There goes that trick. Reaching up into my shirt, I pull the knife out of its sheath, my back strangely empty without its weight. I'm glad I was wearing it on my way to training—though of course, Lady Fate wouldn't have it any other way. I'm exactly where I'm supposed to be.
Before I do this, though, I want to say goodbye the right way. Just in case it doesn't work. And also to buy me time, but mostly because it's long past due. It needs to be said.
Meeting each of their eyes one at a time, reminding myself of all the good times, hoping beyond hope we get to have more of them, I tell them firmly, "I love you all so much. More than I ever could've imagined. That will never change."
Brutus is watching me, waiting for me to slit their throats and turn myself into someone like him—someone he can convince to give up the ability to kill him, in exchange for keeping my power and getting my sight back.
But I've learned that there are worst things in life than a weakness.
And that, from a certain point of view, having one doesn't make you weak at all.
There are no animals with eyes to borrow in this underground city. My guys are too far away to touch.
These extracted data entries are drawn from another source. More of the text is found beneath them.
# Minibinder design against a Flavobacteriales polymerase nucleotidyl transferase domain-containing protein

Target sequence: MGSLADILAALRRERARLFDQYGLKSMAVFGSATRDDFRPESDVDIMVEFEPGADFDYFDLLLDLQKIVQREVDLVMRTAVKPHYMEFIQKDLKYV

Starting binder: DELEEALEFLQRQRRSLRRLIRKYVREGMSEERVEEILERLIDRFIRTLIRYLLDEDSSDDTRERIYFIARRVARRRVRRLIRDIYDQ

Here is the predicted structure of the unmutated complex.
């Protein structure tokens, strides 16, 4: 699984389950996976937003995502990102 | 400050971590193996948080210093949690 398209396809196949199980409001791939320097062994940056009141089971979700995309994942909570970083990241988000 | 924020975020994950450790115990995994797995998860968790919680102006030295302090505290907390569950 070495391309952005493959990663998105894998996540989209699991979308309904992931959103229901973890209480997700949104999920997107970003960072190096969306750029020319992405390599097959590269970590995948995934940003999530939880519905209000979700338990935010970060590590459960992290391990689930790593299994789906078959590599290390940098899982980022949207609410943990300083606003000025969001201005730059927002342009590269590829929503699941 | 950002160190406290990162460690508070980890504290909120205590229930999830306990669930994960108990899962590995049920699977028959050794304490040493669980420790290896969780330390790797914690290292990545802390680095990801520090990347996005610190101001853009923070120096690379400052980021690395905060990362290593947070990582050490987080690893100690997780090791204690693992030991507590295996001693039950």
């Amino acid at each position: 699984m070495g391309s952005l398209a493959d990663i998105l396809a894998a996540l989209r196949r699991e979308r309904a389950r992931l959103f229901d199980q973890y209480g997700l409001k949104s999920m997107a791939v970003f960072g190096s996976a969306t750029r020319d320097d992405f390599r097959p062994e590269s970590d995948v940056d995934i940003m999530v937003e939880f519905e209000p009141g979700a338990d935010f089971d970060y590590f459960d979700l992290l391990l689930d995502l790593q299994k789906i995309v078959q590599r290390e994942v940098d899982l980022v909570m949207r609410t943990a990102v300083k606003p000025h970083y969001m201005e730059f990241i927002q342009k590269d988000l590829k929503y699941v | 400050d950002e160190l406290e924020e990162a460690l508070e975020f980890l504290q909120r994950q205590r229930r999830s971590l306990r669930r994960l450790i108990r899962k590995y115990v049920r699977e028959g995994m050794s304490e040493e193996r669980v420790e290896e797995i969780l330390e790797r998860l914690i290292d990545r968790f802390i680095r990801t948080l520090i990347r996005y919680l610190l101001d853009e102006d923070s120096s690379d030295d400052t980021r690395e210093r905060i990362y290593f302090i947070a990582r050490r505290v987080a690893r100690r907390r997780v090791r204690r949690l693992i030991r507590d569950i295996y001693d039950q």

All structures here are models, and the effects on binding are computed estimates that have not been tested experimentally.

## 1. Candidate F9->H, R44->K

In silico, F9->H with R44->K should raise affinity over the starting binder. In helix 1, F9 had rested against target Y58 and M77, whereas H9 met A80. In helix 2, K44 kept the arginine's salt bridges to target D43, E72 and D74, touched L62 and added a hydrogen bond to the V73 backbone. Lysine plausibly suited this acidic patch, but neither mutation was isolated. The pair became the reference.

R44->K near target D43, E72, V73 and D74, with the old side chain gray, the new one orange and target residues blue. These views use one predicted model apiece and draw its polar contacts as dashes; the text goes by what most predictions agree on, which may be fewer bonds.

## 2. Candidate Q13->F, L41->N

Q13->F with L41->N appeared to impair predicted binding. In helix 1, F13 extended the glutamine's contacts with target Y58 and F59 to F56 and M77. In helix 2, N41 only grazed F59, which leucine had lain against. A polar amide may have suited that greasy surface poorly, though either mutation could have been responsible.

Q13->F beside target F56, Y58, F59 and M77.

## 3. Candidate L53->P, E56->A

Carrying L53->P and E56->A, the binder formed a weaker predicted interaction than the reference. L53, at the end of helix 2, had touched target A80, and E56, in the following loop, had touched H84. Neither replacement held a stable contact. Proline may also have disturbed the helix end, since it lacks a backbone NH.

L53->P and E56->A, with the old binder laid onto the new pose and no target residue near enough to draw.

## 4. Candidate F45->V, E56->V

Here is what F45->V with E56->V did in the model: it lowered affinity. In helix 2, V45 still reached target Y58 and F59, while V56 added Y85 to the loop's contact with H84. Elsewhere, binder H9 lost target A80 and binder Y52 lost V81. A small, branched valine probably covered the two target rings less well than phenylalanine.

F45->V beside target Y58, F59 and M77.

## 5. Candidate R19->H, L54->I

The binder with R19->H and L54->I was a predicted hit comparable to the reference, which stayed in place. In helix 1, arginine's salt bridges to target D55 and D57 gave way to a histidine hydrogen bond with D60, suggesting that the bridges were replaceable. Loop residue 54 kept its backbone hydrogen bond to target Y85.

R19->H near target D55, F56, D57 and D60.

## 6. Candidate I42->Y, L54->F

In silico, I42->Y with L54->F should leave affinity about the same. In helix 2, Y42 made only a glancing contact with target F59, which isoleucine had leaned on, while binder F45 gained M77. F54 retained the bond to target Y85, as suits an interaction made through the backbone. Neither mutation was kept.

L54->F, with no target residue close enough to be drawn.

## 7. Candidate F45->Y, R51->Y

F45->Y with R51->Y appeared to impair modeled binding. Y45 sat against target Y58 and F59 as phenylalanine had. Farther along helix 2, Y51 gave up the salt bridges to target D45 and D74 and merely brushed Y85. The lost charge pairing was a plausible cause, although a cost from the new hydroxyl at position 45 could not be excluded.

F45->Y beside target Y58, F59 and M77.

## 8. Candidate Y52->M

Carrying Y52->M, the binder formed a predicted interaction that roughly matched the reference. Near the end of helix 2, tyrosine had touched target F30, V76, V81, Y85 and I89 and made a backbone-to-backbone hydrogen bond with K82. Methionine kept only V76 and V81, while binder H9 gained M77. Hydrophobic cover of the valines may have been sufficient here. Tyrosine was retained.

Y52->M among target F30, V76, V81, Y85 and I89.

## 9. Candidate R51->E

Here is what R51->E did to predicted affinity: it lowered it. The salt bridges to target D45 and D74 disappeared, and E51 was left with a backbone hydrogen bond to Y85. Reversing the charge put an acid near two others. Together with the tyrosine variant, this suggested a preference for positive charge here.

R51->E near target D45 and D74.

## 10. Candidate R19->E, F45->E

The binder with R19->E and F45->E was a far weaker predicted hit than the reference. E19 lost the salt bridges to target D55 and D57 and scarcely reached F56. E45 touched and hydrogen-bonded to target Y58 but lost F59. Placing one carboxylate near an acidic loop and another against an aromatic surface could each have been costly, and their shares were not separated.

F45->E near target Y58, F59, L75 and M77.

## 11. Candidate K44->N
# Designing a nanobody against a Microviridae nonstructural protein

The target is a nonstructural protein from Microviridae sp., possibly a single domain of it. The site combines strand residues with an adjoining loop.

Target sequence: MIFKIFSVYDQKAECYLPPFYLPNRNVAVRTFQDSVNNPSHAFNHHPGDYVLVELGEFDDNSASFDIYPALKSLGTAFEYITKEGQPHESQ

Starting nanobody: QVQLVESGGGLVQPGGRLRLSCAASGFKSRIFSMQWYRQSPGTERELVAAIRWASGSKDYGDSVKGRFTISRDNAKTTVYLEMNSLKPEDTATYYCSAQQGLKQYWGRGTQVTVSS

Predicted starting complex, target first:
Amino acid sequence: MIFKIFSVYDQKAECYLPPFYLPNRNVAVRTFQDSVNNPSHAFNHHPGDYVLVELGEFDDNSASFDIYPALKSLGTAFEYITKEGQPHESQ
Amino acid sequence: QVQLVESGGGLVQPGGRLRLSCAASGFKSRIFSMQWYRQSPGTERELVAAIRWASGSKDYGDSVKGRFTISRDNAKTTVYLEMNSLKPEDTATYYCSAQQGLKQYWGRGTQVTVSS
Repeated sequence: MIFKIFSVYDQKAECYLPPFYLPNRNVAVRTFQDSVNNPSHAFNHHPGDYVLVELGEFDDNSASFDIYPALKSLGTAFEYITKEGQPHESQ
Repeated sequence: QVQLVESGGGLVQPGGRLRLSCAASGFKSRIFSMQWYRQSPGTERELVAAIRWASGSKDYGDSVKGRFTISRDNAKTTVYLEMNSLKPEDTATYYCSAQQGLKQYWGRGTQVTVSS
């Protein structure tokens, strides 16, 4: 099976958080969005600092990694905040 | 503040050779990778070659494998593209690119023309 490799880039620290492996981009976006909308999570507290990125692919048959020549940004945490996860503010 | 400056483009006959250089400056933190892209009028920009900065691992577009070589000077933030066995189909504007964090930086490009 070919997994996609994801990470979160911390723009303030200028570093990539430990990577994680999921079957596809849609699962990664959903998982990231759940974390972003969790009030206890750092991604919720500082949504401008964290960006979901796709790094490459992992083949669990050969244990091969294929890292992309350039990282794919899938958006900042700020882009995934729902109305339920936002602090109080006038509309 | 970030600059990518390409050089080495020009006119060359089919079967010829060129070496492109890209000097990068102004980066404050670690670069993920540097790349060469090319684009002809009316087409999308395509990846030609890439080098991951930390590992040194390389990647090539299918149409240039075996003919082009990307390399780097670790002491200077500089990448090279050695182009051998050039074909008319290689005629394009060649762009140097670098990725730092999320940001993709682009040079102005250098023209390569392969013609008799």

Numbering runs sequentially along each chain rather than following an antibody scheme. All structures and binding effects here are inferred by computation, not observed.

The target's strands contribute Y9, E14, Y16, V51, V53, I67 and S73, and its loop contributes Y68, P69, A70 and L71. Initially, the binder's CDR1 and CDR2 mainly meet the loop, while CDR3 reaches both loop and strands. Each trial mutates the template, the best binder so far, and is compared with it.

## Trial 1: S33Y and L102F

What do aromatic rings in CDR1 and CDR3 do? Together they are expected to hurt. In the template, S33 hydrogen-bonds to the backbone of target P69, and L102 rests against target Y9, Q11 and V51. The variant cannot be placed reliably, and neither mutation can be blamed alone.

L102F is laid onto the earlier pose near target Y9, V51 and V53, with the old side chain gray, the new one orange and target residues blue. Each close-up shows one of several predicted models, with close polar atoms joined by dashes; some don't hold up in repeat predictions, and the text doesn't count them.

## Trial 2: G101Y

The only way I have to see is this jar in my hand.
So it hurts a little to drop it.
It hurts more to draw the knife across my empty palm and wet it with my blood.
Then wrap my fingers around its blade and push my force field into it, forcing power beyond measure through the metal.
It takes Brutus a moment to realize what I'm trying. When he does, he snarls out, "You stupid bitch."
I take a step back and summon the ghosts, using their power to have me dragged away from Brutus, out of range of his attack for just a moment as their ethereal energy swathes around me. Then I let go of the knife, which might finally have enough power to kill him, and do my best to face him using only the senses I have left.